Threepenny Opera Lands in London

It’s spring and with the warmer (we hope) weather comes theatrical bounty on both sides of the Atlantic.

At the capital’s flagship National Theatre, in May, previews start for an eagerly anticipated production of a time-ripened title, The Threepenny Opera. There are any number of reasons to await with bated breath a reimagining by the Olivier Award-winning playwright Simon Stephens (of TheCurious Incident in the Night-Time renown) of one of the defining theatre collaborations of the 20th-century, premiered in 1928 and regularly revived the world over.

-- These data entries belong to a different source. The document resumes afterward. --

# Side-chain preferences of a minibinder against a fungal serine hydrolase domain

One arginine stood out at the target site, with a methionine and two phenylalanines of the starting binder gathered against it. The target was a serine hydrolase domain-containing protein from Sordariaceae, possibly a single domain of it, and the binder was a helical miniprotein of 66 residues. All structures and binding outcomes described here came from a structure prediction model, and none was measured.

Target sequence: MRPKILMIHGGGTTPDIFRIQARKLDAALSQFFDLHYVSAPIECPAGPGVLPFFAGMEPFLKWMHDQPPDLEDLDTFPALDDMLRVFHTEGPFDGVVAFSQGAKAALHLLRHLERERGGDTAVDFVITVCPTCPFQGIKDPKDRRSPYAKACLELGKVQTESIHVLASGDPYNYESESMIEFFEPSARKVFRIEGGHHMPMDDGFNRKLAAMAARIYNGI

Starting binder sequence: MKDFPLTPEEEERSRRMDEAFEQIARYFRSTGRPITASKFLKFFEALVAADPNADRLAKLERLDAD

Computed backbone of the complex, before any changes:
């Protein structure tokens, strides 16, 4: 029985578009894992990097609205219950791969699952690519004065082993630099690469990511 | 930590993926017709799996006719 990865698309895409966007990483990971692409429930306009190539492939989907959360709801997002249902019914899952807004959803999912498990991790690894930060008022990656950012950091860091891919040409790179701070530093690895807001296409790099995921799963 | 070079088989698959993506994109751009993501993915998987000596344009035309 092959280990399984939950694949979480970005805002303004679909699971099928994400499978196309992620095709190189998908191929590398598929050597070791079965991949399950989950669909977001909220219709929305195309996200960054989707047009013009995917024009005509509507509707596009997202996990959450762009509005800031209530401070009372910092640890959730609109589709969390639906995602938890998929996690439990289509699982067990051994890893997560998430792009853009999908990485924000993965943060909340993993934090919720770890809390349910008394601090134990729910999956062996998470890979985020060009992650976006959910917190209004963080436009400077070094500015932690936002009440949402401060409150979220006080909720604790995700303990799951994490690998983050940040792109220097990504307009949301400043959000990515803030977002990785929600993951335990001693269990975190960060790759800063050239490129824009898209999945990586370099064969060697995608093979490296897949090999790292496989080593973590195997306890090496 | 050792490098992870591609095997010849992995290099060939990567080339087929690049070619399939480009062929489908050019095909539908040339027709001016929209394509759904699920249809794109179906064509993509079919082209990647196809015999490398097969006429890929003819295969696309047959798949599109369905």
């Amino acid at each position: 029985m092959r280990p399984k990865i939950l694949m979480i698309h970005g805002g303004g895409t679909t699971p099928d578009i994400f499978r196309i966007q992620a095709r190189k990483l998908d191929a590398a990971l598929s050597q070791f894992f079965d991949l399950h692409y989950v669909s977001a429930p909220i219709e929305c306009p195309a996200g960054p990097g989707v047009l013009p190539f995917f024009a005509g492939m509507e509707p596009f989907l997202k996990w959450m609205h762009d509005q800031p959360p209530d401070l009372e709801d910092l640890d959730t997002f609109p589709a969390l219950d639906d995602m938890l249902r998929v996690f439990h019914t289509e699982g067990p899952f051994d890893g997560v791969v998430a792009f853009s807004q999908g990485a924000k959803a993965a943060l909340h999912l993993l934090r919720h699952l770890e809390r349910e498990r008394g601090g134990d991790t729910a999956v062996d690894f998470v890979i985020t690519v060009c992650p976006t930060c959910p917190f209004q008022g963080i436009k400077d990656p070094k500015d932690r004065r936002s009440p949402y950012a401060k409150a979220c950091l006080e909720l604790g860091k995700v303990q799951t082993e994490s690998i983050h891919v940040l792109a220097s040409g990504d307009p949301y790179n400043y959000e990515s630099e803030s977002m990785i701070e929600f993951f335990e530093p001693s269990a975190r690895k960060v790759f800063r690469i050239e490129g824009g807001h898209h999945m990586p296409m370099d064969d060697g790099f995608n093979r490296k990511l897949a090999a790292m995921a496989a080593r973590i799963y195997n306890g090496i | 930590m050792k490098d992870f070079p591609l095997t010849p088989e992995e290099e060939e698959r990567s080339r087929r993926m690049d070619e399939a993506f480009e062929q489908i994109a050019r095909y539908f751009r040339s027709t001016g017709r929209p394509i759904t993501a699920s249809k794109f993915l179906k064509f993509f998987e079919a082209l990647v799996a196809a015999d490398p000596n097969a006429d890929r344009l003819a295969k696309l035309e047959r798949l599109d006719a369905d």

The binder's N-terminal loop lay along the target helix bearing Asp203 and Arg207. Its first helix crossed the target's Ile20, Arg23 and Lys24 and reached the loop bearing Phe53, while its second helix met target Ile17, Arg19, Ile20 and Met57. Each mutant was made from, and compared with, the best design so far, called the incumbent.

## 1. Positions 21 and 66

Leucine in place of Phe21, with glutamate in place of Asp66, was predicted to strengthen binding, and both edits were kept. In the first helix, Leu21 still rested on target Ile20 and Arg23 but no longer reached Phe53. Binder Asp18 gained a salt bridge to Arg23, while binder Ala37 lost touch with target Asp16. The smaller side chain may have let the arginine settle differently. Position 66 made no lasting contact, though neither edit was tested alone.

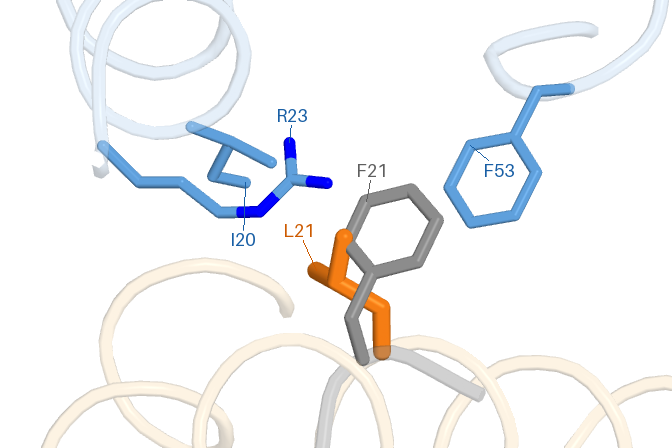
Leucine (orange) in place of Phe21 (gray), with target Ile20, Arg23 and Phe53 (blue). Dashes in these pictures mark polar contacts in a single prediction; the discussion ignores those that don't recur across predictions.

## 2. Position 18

Pairing the composer Kurt Weill with the playwright and lyricist Bertolt Brecht, Threepenny, if done well, manages to be tuneful yet astringent, satiric, yet dead-on in its portrayal of the kind of societal underclass that wasn’t shown onstage at the time. Throw in the National’s onetime Hamlet and Iago, Rory Kinnear, marking a major about-face as an actor-singer to play the predatory Macheath, alongside the sublime Rosalie Craig (most recently seen at the National as Rosalind in As You Like It) as the spouse who falls under his spell, and you have the ingredients for a considerable success. Small wonder that the National’s artistic director, Rufus Norris, has given himself the task of making Threepenny  worth a modern-day audience’s thruppence.

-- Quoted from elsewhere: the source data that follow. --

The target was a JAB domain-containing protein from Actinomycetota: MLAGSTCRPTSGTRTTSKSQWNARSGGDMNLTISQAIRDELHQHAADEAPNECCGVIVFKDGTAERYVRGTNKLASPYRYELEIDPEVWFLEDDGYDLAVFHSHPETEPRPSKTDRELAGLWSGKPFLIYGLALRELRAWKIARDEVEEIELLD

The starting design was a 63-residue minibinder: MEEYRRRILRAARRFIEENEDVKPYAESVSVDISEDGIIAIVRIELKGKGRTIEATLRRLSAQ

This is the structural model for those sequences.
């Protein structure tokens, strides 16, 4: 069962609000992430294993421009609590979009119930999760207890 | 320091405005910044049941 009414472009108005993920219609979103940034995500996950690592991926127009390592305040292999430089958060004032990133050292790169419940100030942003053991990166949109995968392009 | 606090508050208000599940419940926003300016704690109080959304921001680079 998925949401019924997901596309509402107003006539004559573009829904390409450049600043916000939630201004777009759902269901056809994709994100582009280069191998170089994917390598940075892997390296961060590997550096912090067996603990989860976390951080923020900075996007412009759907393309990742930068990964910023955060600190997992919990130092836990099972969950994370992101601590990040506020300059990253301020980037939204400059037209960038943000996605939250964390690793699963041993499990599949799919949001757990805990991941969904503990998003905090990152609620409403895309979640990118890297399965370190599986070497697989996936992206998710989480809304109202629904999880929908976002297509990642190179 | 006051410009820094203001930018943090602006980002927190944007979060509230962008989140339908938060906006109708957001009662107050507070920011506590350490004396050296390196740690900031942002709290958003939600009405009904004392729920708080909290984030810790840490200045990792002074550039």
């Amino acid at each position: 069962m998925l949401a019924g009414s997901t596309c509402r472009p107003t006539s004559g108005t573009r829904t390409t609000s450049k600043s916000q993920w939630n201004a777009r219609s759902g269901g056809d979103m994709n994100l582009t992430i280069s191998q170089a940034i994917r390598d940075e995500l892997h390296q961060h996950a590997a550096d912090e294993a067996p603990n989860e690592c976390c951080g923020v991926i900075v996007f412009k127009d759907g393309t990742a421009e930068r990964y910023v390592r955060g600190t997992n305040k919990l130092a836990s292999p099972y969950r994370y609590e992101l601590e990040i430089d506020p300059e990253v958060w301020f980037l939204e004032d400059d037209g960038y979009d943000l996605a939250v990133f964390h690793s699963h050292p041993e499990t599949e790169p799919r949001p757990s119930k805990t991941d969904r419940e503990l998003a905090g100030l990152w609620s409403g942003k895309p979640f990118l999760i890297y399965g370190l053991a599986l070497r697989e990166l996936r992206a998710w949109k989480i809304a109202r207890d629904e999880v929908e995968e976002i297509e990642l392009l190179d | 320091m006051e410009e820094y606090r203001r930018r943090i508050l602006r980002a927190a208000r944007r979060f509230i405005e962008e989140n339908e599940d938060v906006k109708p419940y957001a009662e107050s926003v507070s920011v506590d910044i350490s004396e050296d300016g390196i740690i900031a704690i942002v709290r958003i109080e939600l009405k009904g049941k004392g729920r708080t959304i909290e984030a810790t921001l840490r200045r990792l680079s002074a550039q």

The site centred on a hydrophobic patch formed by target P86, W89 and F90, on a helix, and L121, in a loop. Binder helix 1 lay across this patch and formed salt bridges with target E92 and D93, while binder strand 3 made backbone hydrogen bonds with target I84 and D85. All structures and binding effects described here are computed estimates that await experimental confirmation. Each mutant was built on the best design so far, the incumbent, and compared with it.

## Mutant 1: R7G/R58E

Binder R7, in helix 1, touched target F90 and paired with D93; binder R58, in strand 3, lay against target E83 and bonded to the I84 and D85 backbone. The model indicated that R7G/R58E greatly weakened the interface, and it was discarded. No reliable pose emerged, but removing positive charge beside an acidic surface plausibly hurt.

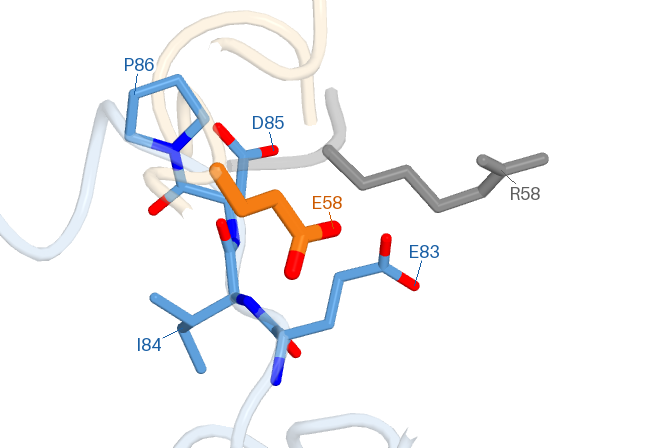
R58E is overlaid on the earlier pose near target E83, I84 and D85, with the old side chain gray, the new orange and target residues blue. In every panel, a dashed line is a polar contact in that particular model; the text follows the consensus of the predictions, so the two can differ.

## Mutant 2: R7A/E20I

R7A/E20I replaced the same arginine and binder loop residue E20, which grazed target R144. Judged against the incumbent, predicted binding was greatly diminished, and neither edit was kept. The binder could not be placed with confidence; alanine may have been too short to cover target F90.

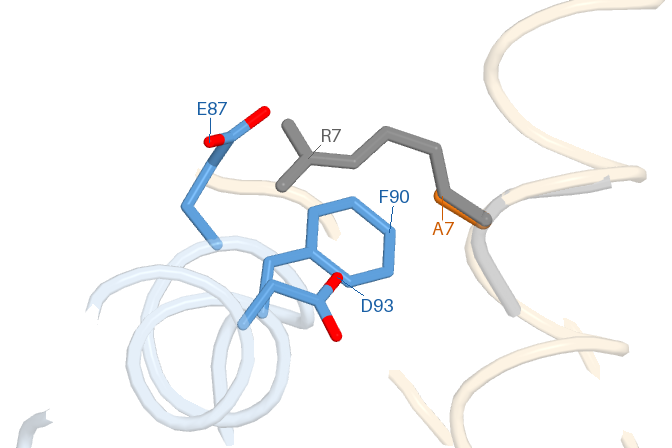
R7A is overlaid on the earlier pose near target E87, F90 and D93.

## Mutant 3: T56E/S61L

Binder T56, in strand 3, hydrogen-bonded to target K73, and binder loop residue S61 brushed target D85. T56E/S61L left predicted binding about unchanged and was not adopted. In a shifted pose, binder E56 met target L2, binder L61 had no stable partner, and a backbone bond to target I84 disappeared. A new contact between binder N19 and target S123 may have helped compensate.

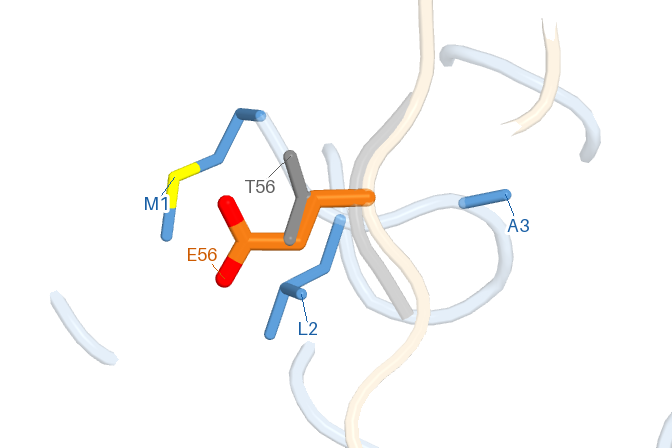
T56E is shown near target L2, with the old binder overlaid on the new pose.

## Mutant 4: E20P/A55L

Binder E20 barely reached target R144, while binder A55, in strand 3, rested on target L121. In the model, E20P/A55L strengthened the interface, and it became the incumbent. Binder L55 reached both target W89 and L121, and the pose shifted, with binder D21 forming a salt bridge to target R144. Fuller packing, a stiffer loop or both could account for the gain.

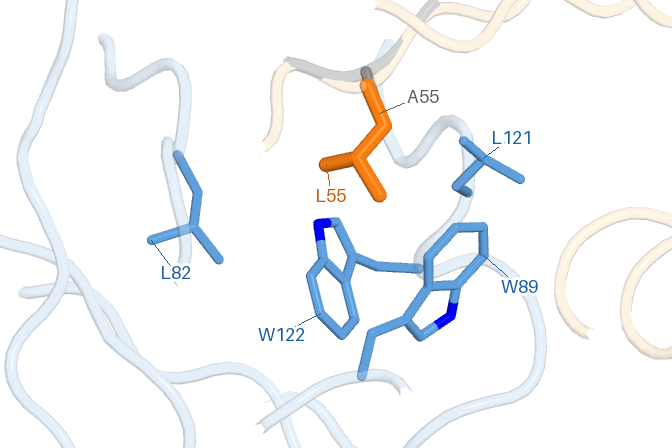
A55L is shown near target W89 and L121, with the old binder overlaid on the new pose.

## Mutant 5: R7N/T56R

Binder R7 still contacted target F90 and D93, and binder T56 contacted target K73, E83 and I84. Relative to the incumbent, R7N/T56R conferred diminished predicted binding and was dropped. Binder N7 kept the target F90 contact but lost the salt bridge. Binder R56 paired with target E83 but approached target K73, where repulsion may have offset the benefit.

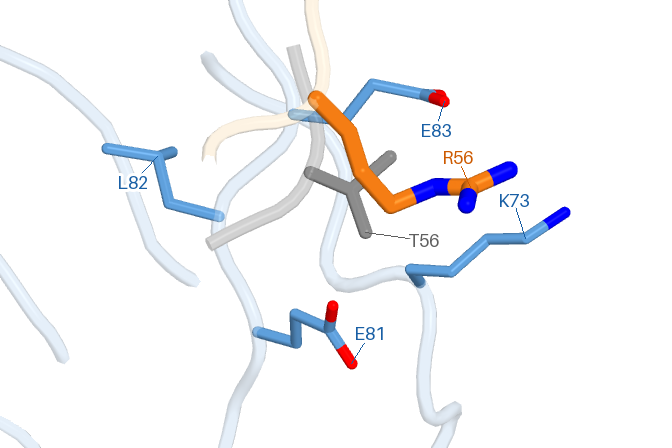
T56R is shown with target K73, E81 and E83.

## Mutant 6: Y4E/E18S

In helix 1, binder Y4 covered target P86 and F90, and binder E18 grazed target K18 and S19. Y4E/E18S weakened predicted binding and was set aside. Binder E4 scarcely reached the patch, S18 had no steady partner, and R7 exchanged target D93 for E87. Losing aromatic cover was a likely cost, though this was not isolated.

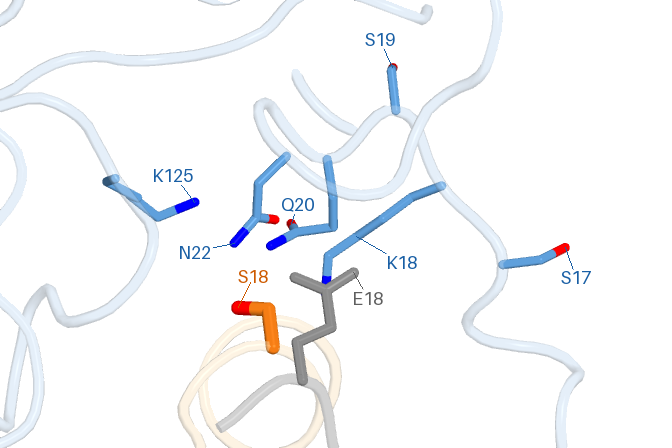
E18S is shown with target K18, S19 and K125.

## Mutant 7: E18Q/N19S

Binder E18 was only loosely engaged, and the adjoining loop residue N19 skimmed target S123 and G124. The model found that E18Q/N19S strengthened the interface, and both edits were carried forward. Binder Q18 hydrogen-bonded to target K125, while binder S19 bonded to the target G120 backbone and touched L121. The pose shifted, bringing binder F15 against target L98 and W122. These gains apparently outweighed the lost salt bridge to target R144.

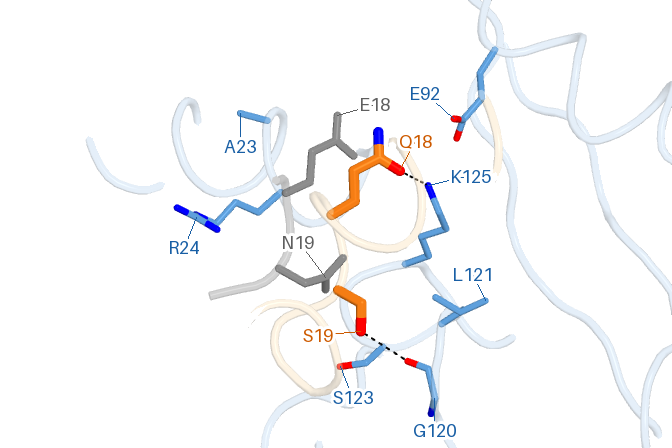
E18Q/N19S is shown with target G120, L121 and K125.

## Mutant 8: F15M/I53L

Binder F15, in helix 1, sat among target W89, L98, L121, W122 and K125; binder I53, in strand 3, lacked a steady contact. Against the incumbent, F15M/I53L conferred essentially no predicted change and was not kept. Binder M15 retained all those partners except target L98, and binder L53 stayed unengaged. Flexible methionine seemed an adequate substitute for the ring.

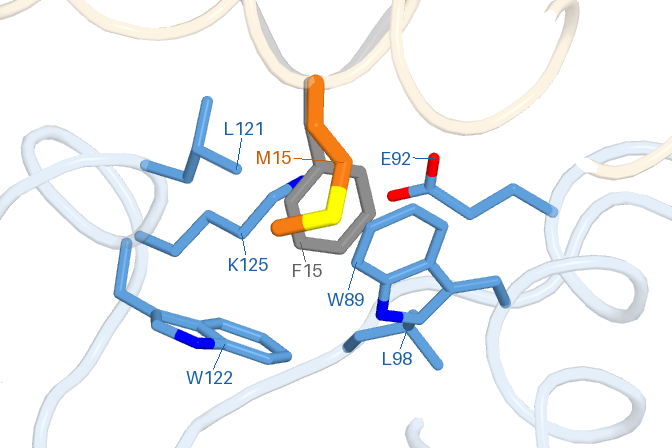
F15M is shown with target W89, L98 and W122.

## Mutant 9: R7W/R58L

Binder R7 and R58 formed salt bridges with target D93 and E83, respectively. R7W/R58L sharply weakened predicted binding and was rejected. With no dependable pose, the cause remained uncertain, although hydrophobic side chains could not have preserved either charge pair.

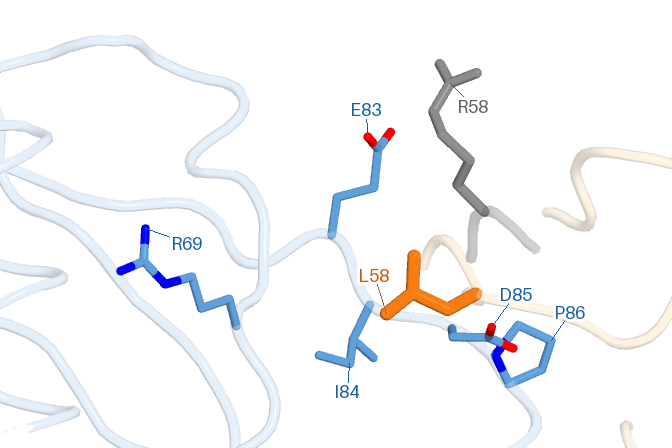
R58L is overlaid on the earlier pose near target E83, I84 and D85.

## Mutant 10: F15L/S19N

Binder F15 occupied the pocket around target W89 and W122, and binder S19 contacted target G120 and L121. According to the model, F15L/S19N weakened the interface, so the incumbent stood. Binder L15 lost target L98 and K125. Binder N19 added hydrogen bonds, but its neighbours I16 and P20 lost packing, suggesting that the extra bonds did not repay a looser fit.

Across the Thames on the commercial West End, several already-opened musical revivals will be furthering their runs—the Jewish-American director Gordon Greenberg’s Chichester Festival Theatre staging of Guys and Dolls, at the Phoenix Theatre, and the veteran UK producer Sonia Friedman, herself Jewish, with her (possibly Broadway-bound) reclamation of the little-seen Funny Girl, starring two-time Olivier Award-winner Sheridan Smith in the defining role of New York-Jewish comedienne and songstress Fanny Brice. Friedman’s even larger venture, starting previews late-May at the Palace Theatre, is a pairing of Harry Potter-themed plays, Harry Potter and the Cursed Child, that bring literature’s beloved, bespectacled student into (presumably) adult life: onetime History Boy (in Alan Bennett’s play) Jamie Parker plays the now-grown Hogwarts alum.

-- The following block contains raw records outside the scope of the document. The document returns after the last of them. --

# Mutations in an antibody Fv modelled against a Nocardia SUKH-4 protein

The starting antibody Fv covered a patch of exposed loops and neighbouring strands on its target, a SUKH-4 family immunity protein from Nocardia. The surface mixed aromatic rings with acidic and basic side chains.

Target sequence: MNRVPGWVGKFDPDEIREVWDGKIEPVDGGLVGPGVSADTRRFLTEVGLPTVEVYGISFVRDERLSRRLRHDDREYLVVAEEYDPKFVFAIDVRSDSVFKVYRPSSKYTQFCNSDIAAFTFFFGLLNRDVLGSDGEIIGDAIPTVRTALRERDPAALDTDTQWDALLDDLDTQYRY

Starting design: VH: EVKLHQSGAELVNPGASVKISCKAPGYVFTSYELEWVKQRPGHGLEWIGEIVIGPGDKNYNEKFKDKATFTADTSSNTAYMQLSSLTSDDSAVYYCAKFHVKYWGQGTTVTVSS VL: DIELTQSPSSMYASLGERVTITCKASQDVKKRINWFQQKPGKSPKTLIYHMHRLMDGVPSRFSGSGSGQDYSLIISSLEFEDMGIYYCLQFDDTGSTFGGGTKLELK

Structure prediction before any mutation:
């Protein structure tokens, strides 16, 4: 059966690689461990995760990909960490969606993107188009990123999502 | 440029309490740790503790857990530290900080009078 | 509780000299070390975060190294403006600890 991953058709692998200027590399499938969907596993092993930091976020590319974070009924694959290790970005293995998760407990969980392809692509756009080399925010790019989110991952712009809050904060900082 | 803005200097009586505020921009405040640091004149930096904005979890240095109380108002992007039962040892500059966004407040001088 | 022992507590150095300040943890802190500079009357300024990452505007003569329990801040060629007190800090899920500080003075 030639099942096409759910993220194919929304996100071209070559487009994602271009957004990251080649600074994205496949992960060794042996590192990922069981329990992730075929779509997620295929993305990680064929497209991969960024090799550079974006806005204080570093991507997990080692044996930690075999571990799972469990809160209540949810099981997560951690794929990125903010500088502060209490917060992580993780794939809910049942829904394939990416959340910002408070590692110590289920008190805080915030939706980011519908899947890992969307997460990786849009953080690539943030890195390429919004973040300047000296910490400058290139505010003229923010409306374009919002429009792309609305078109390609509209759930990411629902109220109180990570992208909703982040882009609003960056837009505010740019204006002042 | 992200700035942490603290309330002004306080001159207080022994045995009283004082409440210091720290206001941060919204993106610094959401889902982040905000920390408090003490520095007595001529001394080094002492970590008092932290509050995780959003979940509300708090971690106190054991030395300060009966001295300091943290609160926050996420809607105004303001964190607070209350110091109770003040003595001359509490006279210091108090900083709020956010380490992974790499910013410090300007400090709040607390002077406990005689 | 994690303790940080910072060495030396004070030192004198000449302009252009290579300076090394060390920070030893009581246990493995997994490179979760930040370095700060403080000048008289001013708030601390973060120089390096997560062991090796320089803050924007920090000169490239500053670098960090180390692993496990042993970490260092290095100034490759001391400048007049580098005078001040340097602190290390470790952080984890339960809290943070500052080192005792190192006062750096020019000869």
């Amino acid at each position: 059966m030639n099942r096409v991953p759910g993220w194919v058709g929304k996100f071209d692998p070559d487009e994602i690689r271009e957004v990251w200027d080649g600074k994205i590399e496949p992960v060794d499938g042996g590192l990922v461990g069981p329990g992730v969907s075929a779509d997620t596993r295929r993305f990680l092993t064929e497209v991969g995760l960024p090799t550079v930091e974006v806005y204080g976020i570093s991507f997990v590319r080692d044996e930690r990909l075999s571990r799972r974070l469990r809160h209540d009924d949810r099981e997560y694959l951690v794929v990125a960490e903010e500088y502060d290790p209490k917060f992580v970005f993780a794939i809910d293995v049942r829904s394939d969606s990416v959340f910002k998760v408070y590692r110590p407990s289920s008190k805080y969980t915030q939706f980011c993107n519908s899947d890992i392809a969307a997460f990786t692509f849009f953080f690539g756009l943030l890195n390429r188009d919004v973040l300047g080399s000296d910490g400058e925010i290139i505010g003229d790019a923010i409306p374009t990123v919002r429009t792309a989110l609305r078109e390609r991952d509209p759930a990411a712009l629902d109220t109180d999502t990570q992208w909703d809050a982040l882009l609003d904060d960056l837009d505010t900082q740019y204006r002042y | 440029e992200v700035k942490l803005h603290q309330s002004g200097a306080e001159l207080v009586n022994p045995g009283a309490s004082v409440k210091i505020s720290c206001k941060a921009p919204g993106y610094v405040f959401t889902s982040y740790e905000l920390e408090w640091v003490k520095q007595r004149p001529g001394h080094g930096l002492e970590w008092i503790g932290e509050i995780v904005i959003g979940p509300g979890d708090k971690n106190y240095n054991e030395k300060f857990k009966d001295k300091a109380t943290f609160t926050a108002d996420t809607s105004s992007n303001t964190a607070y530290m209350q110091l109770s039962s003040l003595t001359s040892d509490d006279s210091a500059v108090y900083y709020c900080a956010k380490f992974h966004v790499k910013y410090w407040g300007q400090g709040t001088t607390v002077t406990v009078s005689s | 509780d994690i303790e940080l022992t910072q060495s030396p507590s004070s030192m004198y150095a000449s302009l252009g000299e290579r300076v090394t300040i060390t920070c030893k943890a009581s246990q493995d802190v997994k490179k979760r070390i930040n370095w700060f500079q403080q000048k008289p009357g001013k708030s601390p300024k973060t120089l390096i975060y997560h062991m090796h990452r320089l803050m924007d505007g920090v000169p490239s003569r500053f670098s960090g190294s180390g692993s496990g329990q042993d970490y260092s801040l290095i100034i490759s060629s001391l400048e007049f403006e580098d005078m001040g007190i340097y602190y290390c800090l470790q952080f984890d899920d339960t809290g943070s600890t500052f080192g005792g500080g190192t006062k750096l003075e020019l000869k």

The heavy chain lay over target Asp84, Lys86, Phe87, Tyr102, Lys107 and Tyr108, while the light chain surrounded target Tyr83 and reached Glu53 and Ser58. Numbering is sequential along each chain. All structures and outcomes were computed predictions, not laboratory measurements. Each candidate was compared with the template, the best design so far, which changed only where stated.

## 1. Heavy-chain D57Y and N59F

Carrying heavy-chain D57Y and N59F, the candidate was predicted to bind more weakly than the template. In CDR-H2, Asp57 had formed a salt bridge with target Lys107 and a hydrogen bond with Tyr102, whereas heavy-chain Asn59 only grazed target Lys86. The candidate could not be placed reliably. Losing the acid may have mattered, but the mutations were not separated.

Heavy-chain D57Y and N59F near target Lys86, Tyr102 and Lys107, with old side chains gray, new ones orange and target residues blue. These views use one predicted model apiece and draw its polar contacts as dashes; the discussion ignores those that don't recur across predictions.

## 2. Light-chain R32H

A starry West End couple of months finds Game of Thrones star Kit Harington returning to the stage to head up director Jamie Lloyd’s revival of Christopher Marlowe’s centuries-old play Doctor Faustus (previews from April 9 at the Duke of York’s), while three-time Tony–winner Glenn Close recreates her legendary Broadway performance as Norma Desmond in Sunset Boulevard, this time at the London Coliseum running April 1 through May 7. Those wanting a more specifically Jewish night out may opt for the intriguingly titled  NotMoses  (yes, all one word), running through May 14 at the Arts Theatre and written and directed by Gary Sinyor, best known perhaps for the film  Leon the Pig Farmer. Shakespeare’s Globe from June 16 brings in Daniel Jamieson’s The Flying Lovers of Vitebsk, a piece influenced visually by Marc Chagall and steeped in the Russian-Jewish tradition.

Across the Atlantic, a second show from the remarkable Fiddler on the Roof  team of Jerry Bock (composer) and Sheldon Harnick (lyricist)—their bijou 1963 collaboration She Loves Me—will be the late-spring attraction at the Roundabout Theatre, with a glorious cast headed by Zachary Levi, Laura Benanti, and Jane Krakowski in a timelessly endearing tale of clandestine courtship: the production runs through June 12 at Studio 54. The British director Rupert Goold—already represented on Broadway this season with the Mike Bartlett play King Charles III—has an April 20 opening at the Gerald Schoenfeld Theatre set for his audacious musical theatre adaptation of American Psycho, as eye-openingly nihilistic an entry as Broadway has seen in an age. And a huge question mark hangs at present over the New York season’s most curious-sounding project—a new musical called, yes, Nerds and telling in song of Bill Gates and Steve Jobs, the Michael Fassbender film portrait of Jobs presumably still fresh in playgoers’ minds. Will these most singular of entrepreneurs make for exciting theatre? Time, as it always does, will tell.